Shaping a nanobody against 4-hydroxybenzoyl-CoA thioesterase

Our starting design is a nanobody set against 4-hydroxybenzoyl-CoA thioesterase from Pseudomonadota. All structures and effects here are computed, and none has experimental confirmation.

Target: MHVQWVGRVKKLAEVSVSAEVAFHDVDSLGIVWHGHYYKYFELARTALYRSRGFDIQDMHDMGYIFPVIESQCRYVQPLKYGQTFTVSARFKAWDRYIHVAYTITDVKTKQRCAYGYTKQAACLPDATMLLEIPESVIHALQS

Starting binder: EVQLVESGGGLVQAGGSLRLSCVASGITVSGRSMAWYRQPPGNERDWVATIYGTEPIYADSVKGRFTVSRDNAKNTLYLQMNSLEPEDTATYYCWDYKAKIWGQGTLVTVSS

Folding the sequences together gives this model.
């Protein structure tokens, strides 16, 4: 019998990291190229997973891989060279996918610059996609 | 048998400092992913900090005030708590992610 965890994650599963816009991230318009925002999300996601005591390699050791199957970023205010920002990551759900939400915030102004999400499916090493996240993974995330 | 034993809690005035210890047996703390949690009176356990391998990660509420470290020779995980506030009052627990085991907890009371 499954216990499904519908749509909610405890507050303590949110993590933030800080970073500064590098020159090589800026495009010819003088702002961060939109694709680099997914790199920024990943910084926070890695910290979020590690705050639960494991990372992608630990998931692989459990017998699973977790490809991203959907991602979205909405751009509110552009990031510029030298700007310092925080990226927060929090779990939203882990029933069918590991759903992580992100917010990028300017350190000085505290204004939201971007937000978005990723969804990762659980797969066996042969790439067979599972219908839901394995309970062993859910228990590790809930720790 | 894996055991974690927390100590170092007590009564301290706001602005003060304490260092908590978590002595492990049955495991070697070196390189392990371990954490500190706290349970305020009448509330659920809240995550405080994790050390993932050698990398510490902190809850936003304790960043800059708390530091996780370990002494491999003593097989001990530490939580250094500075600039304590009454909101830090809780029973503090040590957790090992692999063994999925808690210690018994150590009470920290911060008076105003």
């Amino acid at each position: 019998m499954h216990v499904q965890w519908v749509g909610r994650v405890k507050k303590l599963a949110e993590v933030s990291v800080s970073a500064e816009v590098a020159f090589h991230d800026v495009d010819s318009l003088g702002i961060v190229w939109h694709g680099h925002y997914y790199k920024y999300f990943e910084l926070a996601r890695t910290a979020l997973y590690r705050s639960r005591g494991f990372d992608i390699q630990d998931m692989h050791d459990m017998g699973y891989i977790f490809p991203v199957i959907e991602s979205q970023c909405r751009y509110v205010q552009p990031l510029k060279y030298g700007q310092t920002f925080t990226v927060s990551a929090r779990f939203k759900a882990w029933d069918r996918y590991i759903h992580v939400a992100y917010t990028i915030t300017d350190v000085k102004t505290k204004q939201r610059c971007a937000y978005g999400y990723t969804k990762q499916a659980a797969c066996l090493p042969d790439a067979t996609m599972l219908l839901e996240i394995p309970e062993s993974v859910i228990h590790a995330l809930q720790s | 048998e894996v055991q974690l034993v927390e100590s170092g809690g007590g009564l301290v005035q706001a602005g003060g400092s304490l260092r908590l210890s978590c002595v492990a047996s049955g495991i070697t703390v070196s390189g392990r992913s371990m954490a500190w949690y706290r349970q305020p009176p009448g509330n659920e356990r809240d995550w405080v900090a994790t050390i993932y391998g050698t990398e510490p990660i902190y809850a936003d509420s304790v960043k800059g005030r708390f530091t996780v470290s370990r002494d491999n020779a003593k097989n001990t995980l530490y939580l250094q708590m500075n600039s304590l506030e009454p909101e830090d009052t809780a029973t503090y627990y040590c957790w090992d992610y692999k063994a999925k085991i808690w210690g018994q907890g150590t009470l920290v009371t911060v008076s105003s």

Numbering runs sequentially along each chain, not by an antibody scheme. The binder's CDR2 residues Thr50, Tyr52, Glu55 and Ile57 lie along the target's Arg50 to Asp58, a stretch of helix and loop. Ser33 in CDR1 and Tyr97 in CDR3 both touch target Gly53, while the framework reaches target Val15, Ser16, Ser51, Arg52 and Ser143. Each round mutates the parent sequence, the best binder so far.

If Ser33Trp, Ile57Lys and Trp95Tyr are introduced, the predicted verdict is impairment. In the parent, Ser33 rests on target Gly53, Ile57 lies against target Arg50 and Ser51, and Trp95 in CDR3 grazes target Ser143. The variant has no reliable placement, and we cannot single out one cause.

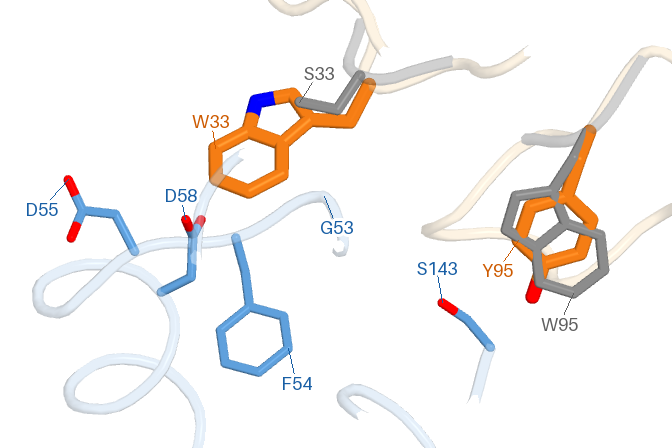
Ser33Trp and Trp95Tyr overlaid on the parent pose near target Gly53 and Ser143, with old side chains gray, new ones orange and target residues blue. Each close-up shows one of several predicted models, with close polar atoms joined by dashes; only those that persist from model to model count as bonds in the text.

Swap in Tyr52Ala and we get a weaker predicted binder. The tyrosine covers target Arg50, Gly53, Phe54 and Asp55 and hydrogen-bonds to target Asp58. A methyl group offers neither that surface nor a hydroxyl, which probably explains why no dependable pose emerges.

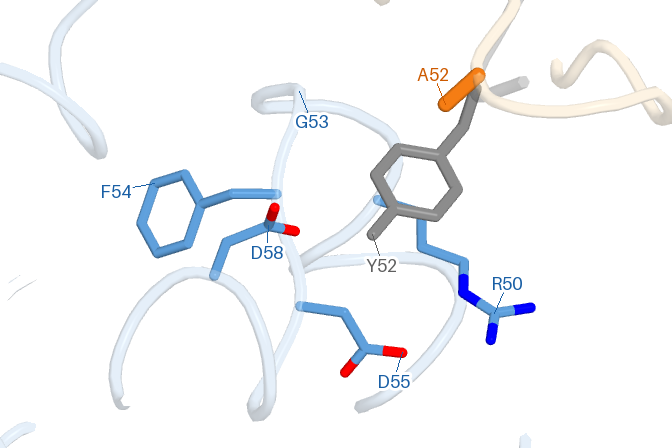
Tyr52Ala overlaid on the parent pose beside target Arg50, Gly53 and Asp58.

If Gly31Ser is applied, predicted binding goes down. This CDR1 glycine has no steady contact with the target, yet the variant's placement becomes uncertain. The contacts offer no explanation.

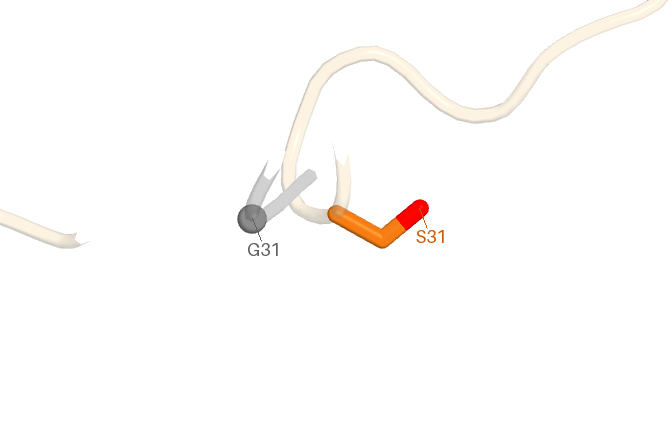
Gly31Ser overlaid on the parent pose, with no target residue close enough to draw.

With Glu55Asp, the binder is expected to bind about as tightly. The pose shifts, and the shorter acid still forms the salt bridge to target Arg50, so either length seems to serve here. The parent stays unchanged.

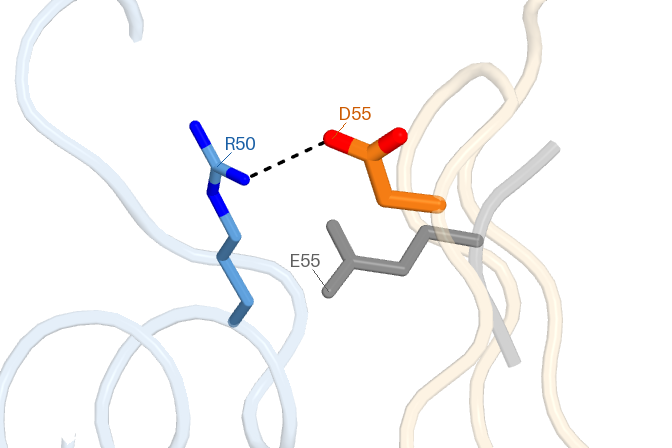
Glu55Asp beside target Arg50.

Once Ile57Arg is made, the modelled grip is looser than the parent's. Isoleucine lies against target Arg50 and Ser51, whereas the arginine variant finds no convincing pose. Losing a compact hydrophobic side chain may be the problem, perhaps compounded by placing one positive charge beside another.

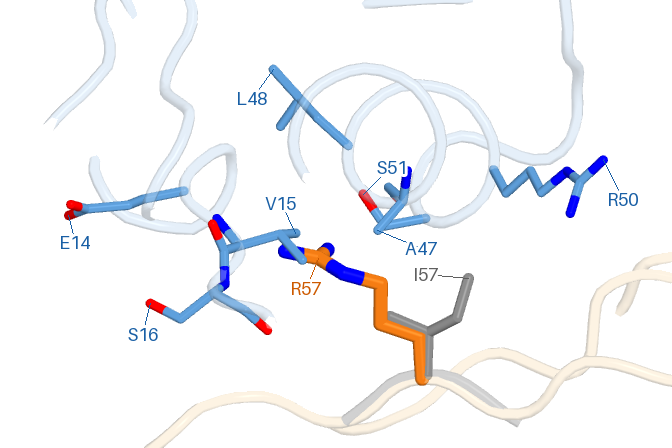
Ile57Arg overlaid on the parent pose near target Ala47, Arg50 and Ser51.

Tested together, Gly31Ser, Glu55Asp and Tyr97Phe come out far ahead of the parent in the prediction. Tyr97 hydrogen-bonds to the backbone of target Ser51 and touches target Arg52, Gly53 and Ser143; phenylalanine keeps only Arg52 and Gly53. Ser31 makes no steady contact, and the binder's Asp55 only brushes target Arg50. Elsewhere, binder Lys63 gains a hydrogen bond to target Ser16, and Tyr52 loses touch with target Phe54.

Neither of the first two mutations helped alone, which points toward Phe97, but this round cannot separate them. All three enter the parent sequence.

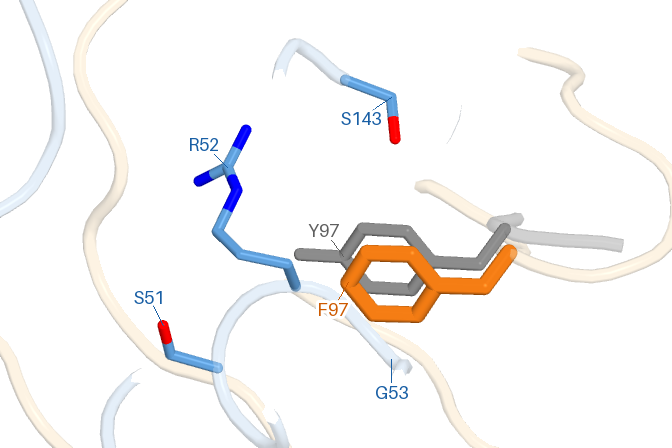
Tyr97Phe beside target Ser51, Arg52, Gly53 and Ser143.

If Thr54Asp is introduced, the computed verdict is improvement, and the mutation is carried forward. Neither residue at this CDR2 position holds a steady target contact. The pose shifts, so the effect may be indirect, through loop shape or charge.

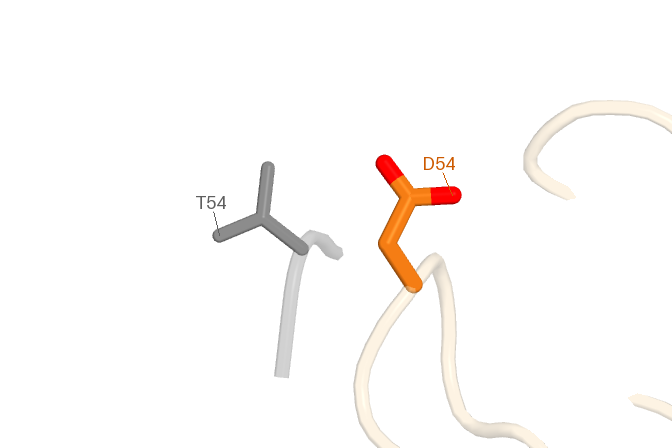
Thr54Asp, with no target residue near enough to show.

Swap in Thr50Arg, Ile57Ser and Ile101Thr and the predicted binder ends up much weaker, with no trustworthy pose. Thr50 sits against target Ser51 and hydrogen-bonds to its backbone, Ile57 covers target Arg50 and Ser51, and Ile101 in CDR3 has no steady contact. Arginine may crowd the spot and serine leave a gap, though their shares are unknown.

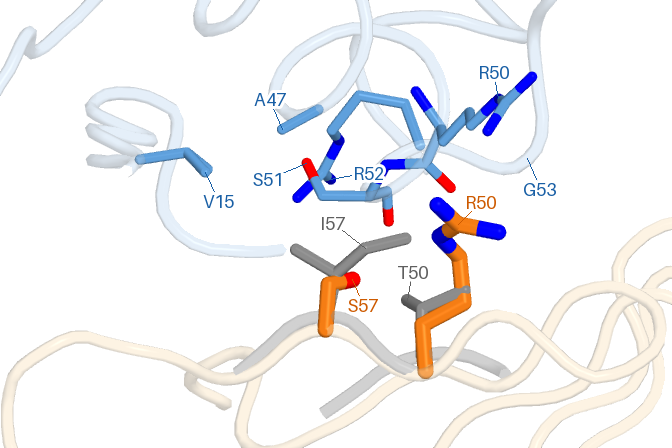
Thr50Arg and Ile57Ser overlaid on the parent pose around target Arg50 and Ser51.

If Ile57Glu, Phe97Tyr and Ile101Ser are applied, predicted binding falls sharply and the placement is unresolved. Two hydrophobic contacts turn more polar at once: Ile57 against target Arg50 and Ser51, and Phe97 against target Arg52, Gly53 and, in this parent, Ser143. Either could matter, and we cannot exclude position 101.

Work to be completed: Once the pictures are set aside, copy the remaining text of every entry exactly.

Exercise answer:
Shaping a nanobody against 4-hydroxybenzoyl-CoA thioesterase

Our starting design is a nanobody set against 4-hydroxybenzoyl-CoA thioesterase from Pseudomonadota. All structures and effects here are computed, and none has experimental confirmation.

Target: MHVQWVGRVKKLAEVSVSAEVAFHDVDSLGIVWHGHYYKYFELARTALYRSRGFDIQDMHDMGYIFPVIESQCRYVQPLKYGQTFTVSARFKAWDRYIHVAYTITDVKTKQRCAYGYTKQAACLPDATMLLEIPESVIHALQS

Starting binder: EVQLVESGGGLVQAGGSLRLSCVASGITVSGRSMAWYRQPPGNERDWVATIYGTEPIYADSVKGRFTVSRDNAKNTLYLQMNSLEPEDTATYYCWDYKAKIWGQGTLVTVSS

Folding the sequences together gives this model.
């Protein structure tokens, strides 16, 4: 019998990291190229997973891989060279996918610059996609 | 048998400092992913900090005030708590992610 965890994650599963816009991230318009925002999300996601005591390699050791199957970023205010920002990551759900939400915030102004999400499916090493996240993974995330 | 034993809690005035210890047996703390949690009176356990391998990660509420470290020779995980506030009052627990085991907890009371 499954216990499904519908749509909610405890507050303590949110993590933030800080970073500064590098020159090589800026495009010819003088702002961060939109694709680099997914790199920024990943910084926070890695910290979020590690705050639960494991990372992608630990998931692989459990017998699973977790490809991203959907991602979205909405751009509110552009990031510029030298700007310092925080990226927060929090779990939203882990029933069918590991759903992580992100917010990028300017350190000085505290204004939201971007937000978005990723969804990762659980797969066996042969790439067979599972219908839901394995309970062993859910228990590790809930720790 | 894996055991974690927390100590170092007590009564301290706001602005003060304490260092908590978590002595492990049955495991070697070196390189392990371990954490500190706290349970305020009448509330659920809240995550405080994790050390993932050698990398510490902190809850936003304790960043800059708390530091996780370990002494491999003593097989001990530490939580250094500075600039304590009454909101830090809780029973503090040590957790090992692999063994999925808690210690018994150590009470920290911060008076105003």
């Amino acid at each position: 019998m499954h216990v499904q965890w519908v749509g909610r994650v405890k507050k303590l599963a949110e993590v933030s990291v800080s970073a500064e816009v590098a020159f090589h991230d800026v495009d010819s318009l003088g702002i961060v190229w939109h694709g680099h925002y997914y790199k920024y999300f990943e910084l926070a996601r890695t910290a979020l997973y590690r705050s639960r005591g494991f990372d992608i390699q630990d998931m692989h050791d459990m017998g699973y891989i977790f490809p991203v199957i959907e991602s979205q970023c909405r751009y509110v205010q552009p990031l510029k060279y030298g700007q310092t920002f925080t990226v927060s990551a929090r779990f939203k759900a882990w029933d069918r996918y590991i759903h992580v939400a992100y917010t990028i915030t300017d350190v000085k102004t505290k204004q939201r610059c971007a937000y978005g999400y990723t969804k990762q499916a659980a797969c066996l090493p042969d790439a067979t996609m599972l219908l839901e996240i394995p309970e062993s993974v859910i228990h590790a995330l809930q720790s | 048998e894996v055991q974690l034993v927390e100590s170092g809690g007590g009564l301290v005035q706001a602005g003060g400092s304490l260092r908590l210890s978590c002595v492990a047996s049955g495991i070697t703390v070196s390189g392990r992913s371990m954490a500190w949690y706290r349970q305020p009176p009448g509330n659920e356990r809240d995550w405080v900090a994790t050390i993932y391998g050698t990398e510490p990660i902190y809850a936003d509420s304790v960043k800059g005030r708390f530091t996780v470290s370990r002494d491999n020779a003593k097989n001990t995980l530490y939580l250094q708590m500075n600039s304590l506030e009454p909101e830090d009052t809780a029973t503090y627990y040590c957790w090992d992610y692999k063994a999925k085991i808690w210690g018994q907890g150590t009470l920290v009371t911060v008076s105003s």

Numbering runs sequentially along each chain, not by an antibody scheme. The binder's CDR2 residues Thr50, Tyr52, Glu55 and Ile57 lie along the target's Arg50 to Asp58, a stretch of helix and loop. Ser33 in CDR1 and Tyr97 in CDR3 both touch target Gly53, while the framework reaches target Val15, Ser16, Ser51, Arg52 and Ser143. Each round mutates the parent sequence, the best binder so far.

If Ser33Trp, Ile57Lys and Trp95Tyr are introduced, the predicted verdict is impairment. In the parent, Ser33 rests on target Gly53, Ile57 lies against target Arg50 and Ser51, and Trp95 in CDR3 grazes target Ser143. The variant has no reliable placement, and we cannot single out one cause.

Ser33Trp and Trp95Tyr overlaid on the parent pose near target Gly53 and Ser143, with old side chains gray, new ones orange and target residues blue. Each close-up shows one of several predicted models, with close polar atoms joined by dashes; only those that persist from model to model count as bonds in the text.

Swap in Tyr52Ala and we get a weaker predicted binder. The tyrosine covers target Arg50, Gly53, Phe54 and Asp55 and hydrogen-bonds to target Asp58. A methyl group offers neither that surface nor a hydroxyl, which probably explains why no dependable pose emerges.

Tyr52Ala overlaid on the parent pose beside target Arg50, Gly53 and Asp58.

If Gly31Ser is applied, predicted binding goes down. This CDR1 glycine has no steady contact with the target, yet the variant's placement becomes uncertain. The contacts offer no explanation.

Gly31Ser overlaid on the parent pose, with no target residue close enough to draw.

With Glu55Asp, the binder is expected to bind about as tightly. The pose shifts, and the shorter acid still forms the salt bridge to target Arg50, so either length seems to serve here. The parent stays unchanged.

Glu55Asp beside target Arg50.

Once Ile57Arg is made, the modelled grip is looser than the parent's. Isoleucine lies against target Arg50 and Ser51, whereas the arginine variant finds no convincing pose. Losing a compact hydrophobic side chain may be the problem, perhaps compounded by placing one positive charge beside another.

Ile57Arg overlaid on the parent pose near target Ala47, Arg50 and Ser51.

Tested together, Gly31Ser, Glu55Asp and Tyr97Phe come out far ahead of the parent in the prediction. Tyr97 hydrogen-bonds to the backbone of target Ser51 and touches target Arg52, Gly53 and Ser143; phenylalanine keeps only Arg52 and Gly53. Ser31 makes no steady contact, and the binder's Asp55 only brushes target Arg50. Elsewhere, binder Lys63 gains a hydrogen bond to target Ser16, and Tyr52 loses touch with target Phe54.

Neither of the first two mutations helped alone, which points toward Phe97, but this round cannot separate them. All three enter the parent sequence.

Tyr97Phe beside target Ser51, Arg52, Gly53 and Ser143.

If Thr54Asp is introduced, the computed verdict is improvement, and the mutation is carried forward. Neither residue at this CDR2 position holds a steady target contact. The pose shifts, so the effect may be indirect, through loop shape or charge.

Thr54Asp, with no target residue near enough to show.

Swap in Thr50Arg, Ile57Ser and Ile101Thr and the predicted binder ends up much weaker, with no trustworthy pose. Thr50 sits against target Ser51 and hydrogen-bonds to its backbone, Ile57 covers target Arg50 and Ser51, and Ile101 in CDR3 has no steady contact. Arginine may crowd the spot and serine leave a gap, though their shares are unknown.

Thr50Arg and Ile57Ser overlaid on the parent pose around target Arg50 and Ser51.

If Ile57Glu, Phe97Tyr and Ile101Ser are applied, predicted binding falls sharply and the placement is unresolved. Two hydrophobic contacts turn more polar at once: Ile57 against target Arg50 and Ser51, and Phe97 against target Arg52, Gly53 and, in this parent, Ser143. Either could matter, and we cannot exclude position 101.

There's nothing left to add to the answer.